U zult zich afvragen waarom cliënte nu pas met dit verweer komt. Dit is erin gelegen dat cliënte dit verweer in eerste aanleg niet kon voeren. Het verweer zou er immers toe leiden dat zij weliswaar niet veroordeeld zou worden voor feit 3 (189 Sr), maar wel weer voor het ernstigere feit 1 (bezit hasj/hennep). Nu cliënte onherroepelijk is vrijgesproken voor feit 1 voelt zij zich vrij de waarheid te vertellen over het verstoppen van de telefoon. Een waarheid die juridisch zeer relevant is voor de vraag of het terzake feit 3 tot een veroordeling kan leiden.

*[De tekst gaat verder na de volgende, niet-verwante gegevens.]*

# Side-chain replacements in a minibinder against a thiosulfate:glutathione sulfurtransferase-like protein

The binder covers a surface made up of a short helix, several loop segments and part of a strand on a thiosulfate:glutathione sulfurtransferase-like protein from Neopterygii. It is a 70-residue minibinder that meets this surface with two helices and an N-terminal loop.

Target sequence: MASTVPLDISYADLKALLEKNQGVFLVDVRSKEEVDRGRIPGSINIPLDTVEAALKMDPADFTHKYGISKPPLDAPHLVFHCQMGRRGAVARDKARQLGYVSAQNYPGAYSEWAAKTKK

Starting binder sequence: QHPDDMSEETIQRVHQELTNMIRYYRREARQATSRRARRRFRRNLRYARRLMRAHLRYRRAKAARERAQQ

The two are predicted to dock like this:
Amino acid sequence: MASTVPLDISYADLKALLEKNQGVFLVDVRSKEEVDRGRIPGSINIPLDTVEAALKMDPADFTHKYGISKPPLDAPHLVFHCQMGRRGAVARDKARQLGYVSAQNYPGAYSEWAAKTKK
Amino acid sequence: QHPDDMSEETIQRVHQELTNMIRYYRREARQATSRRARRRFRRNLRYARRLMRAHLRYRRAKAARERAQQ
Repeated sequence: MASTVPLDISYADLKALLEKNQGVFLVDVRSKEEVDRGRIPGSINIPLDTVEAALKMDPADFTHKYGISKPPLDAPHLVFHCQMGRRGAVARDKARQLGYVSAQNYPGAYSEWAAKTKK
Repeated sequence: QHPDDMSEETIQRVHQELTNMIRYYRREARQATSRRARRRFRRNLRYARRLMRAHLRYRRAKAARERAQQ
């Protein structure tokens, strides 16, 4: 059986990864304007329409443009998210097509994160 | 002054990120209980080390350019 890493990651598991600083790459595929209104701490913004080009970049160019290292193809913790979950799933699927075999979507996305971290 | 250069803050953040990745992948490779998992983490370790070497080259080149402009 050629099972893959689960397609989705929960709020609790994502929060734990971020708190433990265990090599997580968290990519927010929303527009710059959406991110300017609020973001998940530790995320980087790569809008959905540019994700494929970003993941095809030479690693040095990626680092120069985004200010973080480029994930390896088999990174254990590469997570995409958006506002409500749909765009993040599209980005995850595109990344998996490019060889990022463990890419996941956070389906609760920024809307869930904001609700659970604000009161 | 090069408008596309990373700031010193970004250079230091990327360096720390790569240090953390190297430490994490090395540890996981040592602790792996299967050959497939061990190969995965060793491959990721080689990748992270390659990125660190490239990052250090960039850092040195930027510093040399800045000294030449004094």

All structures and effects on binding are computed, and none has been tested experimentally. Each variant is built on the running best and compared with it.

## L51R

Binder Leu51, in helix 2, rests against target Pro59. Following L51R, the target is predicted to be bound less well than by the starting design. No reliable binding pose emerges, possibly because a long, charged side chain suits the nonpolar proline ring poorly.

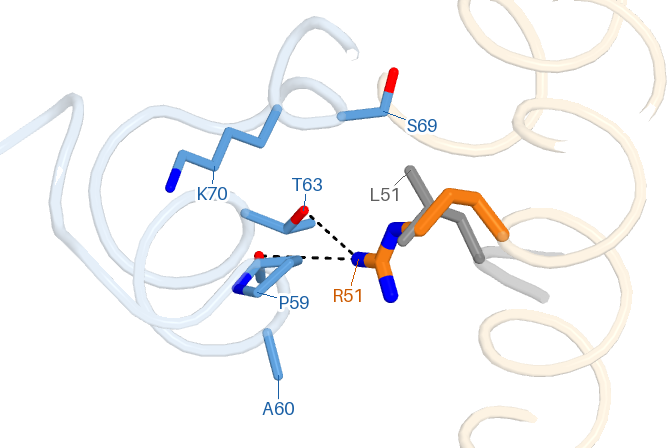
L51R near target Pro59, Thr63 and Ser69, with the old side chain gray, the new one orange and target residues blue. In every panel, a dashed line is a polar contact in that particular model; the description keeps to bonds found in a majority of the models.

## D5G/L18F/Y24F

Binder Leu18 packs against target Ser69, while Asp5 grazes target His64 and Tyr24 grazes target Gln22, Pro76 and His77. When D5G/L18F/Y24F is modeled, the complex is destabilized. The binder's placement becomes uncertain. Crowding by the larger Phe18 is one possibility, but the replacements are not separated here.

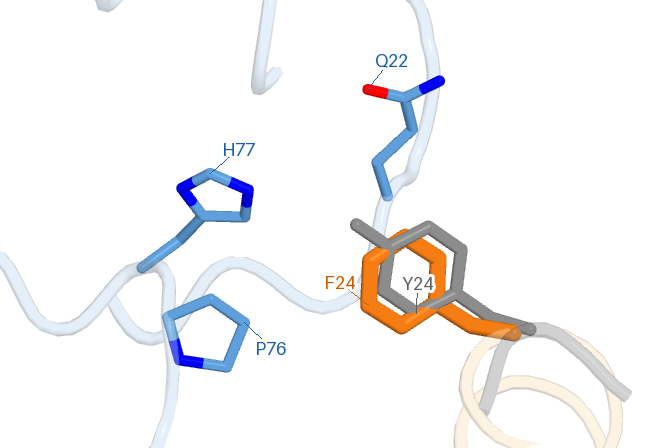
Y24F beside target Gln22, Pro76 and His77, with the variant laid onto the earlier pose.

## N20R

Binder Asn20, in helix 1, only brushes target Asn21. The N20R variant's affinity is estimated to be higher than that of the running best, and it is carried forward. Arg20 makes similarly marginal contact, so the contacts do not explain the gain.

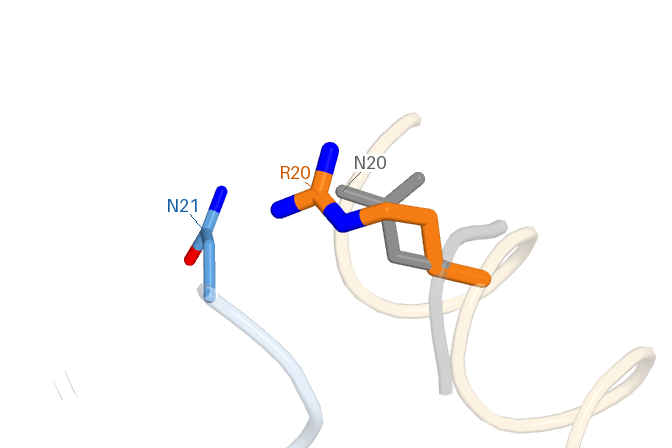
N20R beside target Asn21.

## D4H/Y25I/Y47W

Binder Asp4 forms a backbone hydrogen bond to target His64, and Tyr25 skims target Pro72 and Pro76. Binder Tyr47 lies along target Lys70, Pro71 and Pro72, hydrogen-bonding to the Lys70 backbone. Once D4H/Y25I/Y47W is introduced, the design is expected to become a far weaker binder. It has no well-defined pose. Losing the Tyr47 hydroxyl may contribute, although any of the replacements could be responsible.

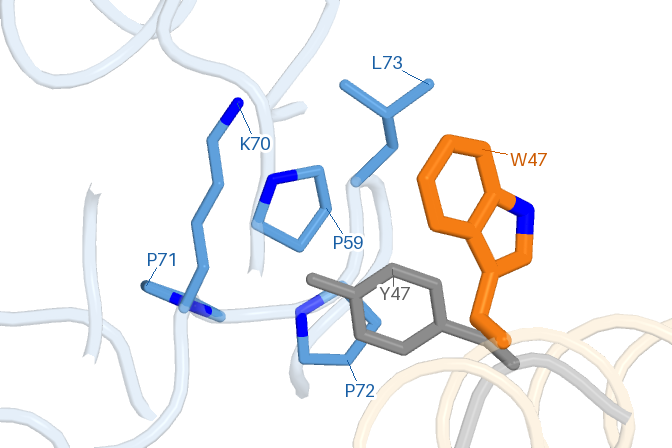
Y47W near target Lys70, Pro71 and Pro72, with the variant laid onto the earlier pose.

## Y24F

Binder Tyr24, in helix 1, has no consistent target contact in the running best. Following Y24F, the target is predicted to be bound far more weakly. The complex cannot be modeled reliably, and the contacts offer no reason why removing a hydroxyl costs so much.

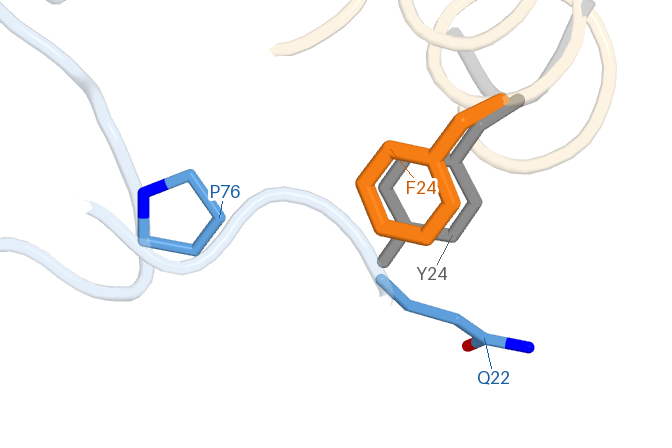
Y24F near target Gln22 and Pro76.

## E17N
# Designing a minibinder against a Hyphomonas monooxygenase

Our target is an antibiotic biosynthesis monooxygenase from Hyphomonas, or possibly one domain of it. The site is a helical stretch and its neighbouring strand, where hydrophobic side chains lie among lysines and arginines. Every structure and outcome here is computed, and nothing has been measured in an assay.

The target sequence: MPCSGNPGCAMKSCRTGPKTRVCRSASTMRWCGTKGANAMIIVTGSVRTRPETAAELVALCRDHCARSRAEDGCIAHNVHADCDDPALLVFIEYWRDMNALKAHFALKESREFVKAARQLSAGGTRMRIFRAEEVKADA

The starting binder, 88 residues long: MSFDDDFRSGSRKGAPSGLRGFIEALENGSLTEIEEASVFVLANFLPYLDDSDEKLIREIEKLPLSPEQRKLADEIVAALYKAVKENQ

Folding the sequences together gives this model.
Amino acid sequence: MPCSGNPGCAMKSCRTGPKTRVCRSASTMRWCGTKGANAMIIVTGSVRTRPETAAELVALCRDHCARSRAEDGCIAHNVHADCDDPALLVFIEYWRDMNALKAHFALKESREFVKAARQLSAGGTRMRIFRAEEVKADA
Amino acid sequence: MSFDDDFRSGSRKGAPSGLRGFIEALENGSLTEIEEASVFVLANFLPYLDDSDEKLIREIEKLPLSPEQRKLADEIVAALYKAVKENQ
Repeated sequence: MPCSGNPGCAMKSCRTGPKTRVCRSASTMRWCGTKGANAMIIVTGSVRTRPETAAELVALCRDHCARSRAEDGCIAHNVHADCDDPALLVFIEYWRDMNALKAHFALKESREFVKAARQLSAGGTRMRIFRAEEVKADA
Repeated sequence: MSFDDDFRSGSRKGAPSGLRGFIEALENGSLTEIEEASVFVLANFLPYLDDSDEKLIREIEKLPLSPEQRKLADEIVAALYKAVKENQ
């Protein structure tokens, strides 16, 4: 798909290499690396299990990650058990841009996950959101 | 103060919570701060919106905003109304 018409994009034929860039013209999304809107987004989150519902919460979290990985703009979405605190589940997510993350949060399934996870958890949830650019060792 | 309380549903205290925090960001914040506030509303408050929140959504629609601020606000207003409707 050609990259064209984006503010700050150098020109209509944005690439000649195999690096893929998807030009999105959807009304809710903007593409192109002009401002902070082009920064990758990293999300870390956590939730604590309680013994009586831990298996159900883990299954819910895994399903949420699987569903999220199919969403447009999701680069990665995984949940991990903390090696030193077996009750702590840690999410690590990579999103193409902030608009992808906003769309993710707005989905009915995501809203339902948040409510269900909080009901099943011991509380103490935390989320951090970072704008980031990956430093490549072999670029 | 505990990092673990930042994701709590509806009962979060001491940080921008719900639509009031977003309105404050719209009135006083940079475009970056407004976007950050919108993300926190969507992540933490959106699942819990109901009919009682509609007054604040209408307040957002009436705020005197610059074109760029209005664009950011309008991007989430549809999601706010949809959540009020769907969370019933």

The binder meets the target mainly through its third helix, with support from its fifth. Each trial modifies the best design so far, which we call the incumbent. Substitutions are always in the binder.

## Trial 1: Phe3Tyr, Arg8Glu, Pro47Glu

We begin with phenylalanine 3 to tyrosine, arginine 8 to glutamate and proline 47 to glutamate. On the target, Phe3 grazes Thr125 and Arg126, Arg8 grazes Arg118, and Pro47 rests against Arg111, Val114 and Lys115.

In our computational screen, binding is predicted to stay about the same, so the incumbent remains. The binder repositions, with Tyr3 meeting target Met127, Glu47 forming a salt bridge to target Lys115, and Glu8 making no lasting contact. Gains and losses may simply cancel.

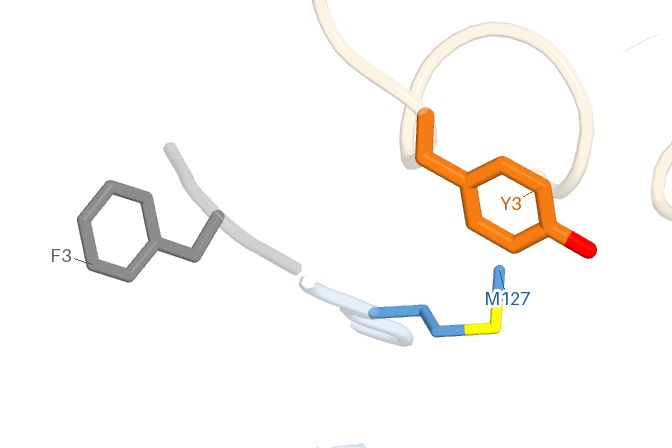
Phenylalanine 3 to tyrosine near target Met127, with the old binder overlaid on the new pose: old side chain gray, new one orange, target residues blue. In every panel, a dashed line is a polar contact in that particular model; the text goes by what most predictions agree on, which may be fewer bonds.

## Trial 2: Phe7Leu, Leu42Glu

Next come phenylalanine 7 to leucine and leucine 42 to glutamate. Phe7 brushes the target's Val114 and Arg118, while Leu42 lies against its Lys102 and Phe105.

Gezien het voorgaande staat vast dat cliënte de bewezenverklaarde handelingen terzake feit 3 heeft verricht mede teneinde gevaar van vervolging voor zichzelf te ontgaan (Zie H.J. Smidt, Geschiedenis van het Wetboek van Strafrecht, tweede deel, Haarlem: H.D. Tjeenk Willink 1881, p. 187, en HR 17 oktober 1995, ECLI:NL:HR: 1995:ZD0248, NJ 1996, 337, m.nt. Schalken, rov. 7.6 en 7.7.). Uw hof hanteert als criterium de maatstaf ‘of de verdachte in redelijkheid ervan mocht uitgaan dat een verdenking van een strafbaar feit zou ontstaan met betrekking tot de bedoelde persoon’ (in casu cliënte zelf) (Hof’s-Hertogenbosch 17 november 2010, LJN B04266 en 11 juli 2011, LJN BRI 191). Aan die maatstaf wordt ontegenzeggelijk voldaan. Het is zeer redelijk te veronderstellen dat het aantreffen van een telefoon met dealer gerelateerde WhatsApp berichten, zal leiden tot een doorzoeking van de betreffende woning op de aanwezigheid van drugs. Het behoeft evenmin weinig verbeelding, vast te stellen dat het vervolgens aantreffen van die drugs in de woning, zal leiden tot een strafrechtelijke verdenking tegen de hoofdbewoners van dat pand, in casu cliënte en medeverdachte [betrokkene 1] . Daarvoor was cliënte erg angstig, omdat zij een blanco strafblad had en indertijd voornemens was te solliciteren naar een functie als Buitengewoon Opsporingsambtenaar (BOA) bij de Nederlandse Spoorwegen (NS). Zij had zich al enigszins in die functie verdiept en wist dat haar strafrechtelijke blazoen daarvoor brandschoon moest zijn.
Gezien het aan de orde zijn van de bijzondere strafuitsluitingsgrond van art. 189 lid 3 Sr wordt verzocht cliënte te ontslaan van alle rechtsvervolging (OVAR).”